Responsibility is a self-regulator of an individual’s activity, an indicator of the social and moral maturity of an individual. Responsibility presupposes that a person has a sense of duty and conscience, the ability to exercise self-control and self-government. Conscience acts as the controller of all human actions. The choice made by a person, the decision made, means that the person is ready to take full responsibility, even for what he could not foresee. The inevitability of the risk of doing “the wrong thing” or “the wrong thing” presupposes that a person has the courage necessary at all stages of his activity: both when making a decision, and in the process of its implementation, and, especially in case of failure. Thus, freedom is associated not only with necessity and responsibility, but also with a person’s ability to make the right choice, with his courage and with a number of other factors.
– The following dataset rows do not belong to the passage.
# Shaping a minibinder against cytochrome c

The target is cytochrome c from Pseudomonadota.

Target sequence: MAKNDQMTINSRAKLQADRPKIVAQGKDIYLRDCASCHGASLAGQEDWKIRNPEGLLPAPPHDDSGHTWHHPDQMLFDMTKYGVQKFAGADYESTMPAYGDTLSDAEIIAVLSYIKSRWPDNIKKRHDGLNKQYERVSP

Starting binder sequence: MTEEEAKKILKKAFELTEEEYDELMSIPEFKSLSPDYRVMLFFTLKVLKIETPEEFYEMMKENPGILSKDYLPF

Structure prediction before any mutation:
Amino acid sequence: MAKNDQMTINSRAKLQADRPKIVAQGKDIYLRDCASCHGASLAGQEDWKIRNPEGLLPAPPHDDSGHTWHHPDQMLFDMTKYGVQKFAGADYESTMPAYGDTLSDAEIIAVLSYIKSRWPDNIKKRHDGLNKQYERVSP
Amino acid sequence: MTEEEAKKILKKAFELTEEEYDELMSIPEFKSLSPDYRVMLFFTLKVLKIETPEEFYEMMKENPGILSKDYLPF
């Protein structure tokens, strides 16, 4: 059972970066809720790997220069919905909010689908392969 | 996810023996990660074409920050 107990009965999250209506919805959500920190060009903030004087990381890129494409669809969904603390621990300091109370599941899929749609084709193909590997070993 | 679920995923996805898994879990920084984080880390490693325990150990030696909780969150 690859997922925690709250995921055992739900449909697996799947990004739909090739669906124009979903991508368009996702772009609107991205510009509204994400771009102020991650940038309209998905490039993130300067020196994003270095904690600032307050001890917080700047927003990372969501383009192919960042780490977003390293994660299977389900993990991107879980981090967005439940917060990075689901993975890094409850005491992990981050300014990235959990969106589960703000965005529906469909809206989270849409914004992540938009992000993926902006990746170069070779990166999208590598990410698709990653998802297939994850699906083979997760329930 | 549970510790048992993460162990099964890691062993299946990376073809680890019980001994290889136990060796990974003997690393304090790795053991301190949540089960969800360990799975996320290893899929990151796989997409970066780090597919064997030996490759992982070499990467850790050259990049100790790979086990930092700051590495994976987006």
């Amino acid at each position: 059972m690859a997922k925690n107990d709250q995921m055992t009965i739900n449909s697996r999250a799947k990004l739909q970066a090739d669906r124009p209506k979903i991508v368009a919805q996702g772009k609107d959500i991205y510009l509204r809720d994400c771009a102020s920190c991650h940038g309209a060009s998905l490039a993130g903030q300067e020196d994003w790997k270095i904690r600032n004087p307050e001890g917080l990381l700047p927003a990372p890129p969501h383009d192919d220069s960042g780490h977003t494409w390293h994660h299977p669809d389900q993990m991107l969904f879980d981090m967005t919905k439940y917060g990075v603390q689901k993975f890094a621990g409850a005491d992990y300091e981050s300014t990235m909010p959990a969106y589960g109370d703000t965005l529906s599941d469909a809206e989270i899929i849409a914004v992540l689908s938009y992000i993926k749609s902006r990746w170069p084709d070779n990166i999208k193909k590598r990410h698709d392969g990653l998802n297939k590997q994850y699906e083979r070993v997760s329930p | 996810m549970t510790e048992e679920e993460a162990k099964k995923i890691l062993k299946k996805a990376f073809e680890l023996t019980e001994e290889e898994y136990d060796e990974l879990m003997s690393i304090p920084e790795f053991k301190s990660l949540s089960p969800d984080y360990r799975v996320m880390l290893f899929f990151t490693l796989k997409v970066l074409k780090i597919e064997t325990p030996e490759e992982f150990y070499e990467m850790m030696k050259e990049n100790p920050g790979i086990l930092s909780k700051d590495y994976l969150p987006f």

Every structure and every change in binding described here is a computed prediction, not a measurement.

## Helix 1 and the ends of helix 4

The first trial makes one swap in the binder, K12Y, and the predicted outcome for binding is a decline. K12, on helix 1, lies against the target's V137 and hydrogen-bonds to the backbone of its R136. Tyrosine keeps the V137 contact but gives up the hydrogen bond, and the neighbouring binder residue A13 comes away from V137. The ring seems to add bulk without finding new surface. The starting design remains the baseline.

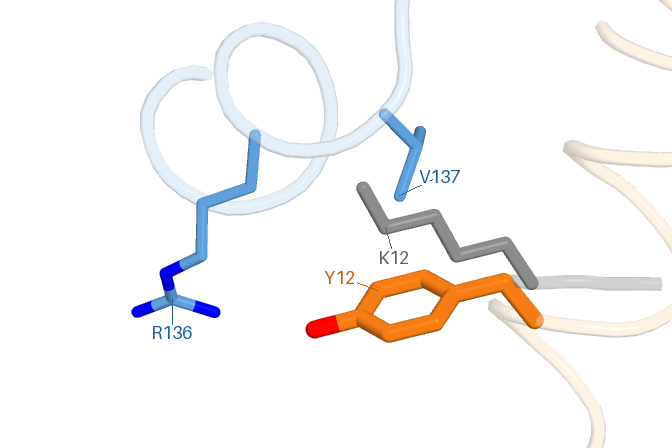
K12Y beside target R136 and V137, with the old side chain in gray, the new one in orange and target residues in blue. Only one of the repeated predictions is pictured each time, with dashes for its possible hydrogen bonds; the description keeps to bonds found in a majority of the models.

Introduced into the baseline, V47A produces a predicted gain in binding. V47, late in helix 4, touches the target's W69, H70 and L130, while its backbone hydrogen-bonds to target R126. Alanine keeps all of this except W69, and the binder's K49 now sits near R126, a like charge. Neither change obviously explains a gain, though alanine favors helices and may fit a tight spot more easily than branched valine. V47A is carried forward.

It is necessary to pay attention to the relationship between freedoms and civic responsibilities. Expanding personal rights and freedoms and strengthening the rule of law. Freedom and historical necessity. How do you understand Sartre’s words: “Man is nothing more than a projection of his free decisions... man is doomed to freedom”? Do you agree with the statement: “It is impossible to live in society and be free from society?” By answering these questions sincerely, you will be able to know the truth.

List of used literature

1) Berdyaev N. A. Philosophy of freedom; The meaning of creativity - M.: Pravda, 1989. - 607 p.
2) Johann Gottlieb Fichte. Essays. Works 1792-1801 - M.: Ladomir, 1995. – 656 p.
3) Marx K. G. Economic and philosophical manuscripts of 1844 // Marx K. G., Engels F. F. Soch., T.42, 1932, – 41-174 p.
4) Spinoza B. M. Ethics. – St. Petersburg: Asta-press ltd., 1993. – 248 p.
5) Schelling F.V. System of transcendental idealism//Works: In 2 vols.-M., 1987. – 500 s.